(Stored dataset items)
[Start of section]
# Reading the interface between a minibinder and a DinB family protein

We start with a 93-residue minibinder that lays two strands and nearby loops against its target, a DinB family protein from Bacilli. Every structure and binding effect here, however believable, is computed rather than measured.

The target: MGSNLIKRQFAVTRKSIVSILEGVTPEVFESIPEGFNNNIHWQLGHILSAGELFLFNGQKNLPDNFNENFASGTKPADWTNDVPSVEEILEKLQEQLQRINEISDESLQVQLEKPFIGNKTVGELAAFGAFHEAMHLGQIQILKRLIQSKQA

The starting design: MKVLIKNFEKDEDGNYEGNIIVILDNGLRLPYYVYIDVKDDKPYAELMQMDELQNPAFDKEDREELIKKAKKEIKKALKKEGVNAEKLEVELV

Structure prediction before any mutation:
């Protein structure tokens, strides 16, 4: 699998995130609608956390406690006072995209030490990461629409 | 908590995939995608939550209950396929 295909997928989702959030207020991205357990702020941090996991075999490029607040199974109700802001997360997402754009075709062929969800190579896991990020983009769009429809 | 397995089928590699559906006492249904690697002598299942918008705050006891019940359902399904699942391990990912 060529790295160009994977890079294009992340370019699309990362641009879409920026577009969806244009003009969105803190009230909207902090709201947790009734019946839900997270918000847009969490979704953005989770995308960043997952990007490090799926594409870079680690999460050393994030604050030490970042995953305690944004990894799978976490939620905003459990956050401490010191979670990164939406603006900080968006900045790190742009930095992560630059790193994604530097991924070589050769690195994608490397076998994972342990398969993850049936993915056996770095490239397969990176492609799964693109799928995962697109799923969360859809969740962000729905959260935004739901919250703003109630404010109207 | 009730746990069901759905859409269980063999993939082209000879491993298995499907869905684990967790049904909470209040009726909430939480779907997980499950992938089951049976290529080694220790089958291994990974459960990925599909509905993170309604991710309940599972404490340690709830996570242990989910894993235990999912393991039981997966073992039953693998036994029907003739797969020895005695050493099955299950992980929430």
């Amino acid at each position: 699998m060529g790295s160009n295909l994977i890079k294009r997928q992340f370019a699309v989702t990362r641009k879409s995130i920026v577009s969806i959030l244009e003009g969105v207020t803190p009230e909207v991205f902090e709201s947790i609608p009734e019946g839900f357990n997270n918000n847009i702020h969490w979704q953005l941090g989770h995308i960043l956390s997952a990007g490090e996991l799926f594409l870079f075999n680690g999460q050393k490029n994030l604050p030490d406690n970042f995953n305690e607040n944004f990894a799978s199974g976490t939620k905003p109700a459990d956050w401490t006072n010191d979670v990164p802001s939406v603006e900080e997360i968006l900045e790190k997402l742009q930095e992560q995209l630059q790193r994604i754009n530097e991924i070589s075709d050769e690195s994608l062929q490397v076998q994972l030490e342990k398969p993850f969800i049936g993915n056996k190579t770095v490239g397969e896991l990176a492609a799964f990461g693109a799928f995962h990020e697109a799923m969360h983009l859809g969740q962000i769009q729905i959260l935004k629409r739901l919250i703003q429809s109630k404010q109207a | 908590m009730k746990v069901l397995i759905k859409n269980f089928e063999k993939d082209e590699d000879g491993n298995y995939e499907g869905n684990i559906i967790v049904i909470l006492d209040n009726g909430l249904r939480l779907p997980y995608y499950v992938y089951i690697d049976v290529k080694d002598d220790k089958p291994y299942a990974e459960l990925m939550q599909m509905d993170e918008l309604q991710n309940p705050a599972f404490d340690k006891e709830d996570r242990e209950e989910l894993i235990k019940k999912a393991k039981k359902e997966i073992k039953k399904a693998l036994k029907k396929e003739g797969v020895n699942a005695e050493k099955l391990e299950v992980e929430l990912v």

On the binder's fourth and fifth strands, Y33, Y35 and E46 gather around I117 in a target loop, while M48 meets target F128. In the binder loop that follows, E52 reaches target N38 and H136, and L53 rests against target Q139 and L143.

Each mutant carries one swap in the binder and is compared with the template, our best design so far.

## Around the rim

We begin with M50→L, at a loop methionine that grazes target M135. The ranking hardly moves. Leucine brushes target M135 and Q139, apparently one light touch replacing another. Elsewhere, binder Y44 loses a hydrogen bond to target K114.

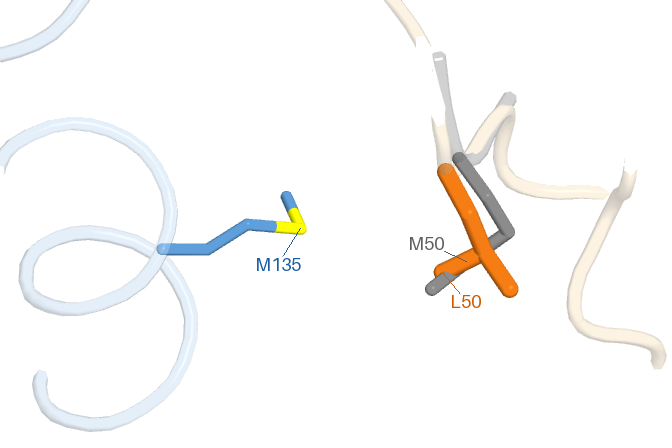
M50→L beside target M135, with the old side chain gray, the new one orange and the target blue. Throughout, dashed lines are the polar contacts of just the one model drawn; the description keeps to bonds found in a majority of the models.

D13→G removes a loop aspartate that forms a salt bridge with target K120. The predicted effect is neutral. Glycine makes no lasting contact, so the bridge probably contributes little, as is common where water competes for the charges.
[End of section]
-- Activity --
Search the records for the string "minibinder" and report each line that has it.

-- Answer section --
# Reading the interface between a minibinder and a DinB family protein
We start with a 93-residue minibinder that lays two strands and nearby loops against its target, a DinB family protein from Bacilli. Every structure and binding effect here, however believable, is computed rather than measured.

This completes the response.